Copy out, exactly and with nothing else, the stretch of lines that starts at the line containing "S103R is shown" and finishes at the end of the data.

#### INFORMATION SHOWN

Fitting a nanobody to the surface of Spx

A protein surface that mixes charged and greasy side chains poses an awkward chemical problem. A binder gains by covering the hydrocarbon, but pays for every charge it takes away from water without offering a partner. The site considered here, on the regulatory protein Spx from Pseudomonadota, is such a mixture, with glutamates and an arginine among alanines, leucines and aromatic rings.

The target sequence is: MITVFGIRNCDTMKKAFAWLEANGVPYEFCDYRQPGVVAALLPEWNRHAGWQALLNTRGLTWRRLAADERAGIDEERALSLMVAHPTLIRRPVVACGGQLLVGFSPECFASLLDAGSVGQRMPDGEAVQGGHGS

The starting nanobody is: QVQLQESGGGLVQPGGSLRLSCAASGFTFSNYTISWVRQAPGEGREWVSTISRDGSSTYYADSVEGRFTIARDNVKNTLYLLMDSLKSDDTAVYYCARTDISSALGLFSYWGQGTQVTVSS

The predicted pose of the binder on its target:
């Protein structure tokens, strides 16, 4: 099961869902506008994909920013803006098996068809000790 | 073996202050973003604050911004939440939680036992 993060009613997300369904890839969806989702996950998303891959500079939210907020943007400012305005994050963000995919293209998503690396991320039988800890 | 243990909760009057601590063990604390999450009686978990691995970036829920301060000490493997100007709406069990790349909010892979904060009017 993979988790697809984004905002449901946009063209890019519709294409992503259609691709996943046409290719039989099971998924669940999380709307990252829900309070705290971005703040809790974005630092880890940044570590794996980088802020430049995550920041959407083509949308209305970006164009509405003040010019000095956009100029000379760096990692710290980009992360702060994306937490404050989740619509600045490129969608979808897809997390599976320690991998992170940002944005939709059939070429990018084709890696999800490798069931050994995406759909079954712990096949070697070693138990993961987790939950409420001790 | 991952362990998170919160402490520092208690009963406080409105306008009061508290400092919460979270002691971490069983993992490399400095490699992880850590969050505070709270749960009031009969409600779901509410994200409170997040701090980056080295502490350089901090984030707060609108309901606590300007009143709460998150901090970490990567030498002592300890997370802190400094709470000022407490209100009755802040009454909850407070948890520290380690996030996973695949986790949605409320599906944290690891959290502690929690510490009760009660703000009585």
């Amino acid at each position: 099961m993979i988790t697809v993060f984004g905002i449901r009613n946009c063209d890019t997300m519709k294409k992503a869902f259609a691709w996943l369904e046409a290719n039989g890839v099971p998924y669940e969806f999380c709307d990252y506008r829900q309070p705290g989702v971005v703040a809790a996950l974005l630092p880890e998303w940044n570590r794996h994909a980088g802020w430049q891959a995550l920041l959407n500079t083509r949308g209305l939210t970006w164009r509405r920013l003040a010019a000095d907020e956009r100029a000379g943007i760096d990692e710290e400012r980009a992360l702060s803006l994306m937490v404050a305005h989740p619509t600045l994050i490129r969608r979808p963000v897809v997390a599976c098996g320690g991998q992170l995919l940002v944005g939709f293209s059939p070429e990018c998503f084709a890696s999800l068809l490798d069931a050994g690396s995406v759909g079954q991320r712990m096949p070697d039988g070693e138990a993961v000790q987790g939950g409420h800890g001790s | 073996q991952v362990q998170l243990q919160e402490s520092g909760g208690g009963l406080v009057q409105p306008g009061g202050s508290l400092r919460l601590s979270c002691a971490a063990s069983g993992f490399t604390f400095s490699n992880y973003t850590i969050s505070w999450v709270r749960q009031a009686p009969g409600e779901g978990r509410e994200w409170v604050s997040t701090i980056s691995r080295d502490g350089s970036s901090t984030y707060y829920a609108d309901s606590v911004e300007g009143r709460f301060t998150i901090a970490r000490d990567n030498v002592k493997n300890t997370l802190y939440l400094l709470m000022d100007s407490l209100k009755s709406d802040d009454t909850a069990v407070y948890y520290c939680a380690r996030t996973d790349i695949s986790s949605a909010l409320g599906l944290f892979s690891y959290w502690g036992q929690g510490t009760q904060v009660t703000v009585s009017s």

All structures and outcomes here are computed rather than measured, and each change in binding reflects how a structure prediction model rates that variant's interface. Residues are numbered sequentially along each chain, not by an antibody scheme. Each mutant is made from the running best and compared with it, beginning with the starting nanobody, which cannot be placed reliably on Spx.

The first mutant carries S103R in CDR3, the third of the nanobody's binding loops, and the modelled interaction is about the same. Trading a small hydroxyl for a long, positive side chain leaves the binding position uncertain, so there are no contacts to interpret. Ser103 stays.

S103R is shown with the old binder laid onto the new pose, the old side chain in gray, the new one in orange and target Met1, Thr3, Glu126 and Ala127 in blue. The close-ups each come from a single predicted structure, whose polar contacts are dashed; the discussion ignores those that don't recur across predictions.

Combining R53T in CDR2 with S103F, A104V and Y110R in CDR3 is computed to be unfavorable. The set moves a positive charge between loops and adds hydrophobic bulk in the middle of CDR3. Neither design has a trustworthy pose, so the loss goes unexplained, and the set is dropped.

########

## RESPONSE TO THIS TASK
S103R is shown with the old binder laid onto the new pose, the old side chain in gray, the new one in orange and target Met1, Thr3, Glu126 and Ala127 in blue. The close-ups each come from a single predicted structure, whose polar contacts are dashed; the discussion ignores those that don't recur across predictions.

Combining R53T in CDR2 with S103F, A104V and Y110R in CDR3 is computed to be unfavorable. The set moves a positive charge between loops and adds hydrophobic bulk in the middle of CDR3. Neither design has a trustworthy pose, so the loss goes unexplained, and the set is dropped.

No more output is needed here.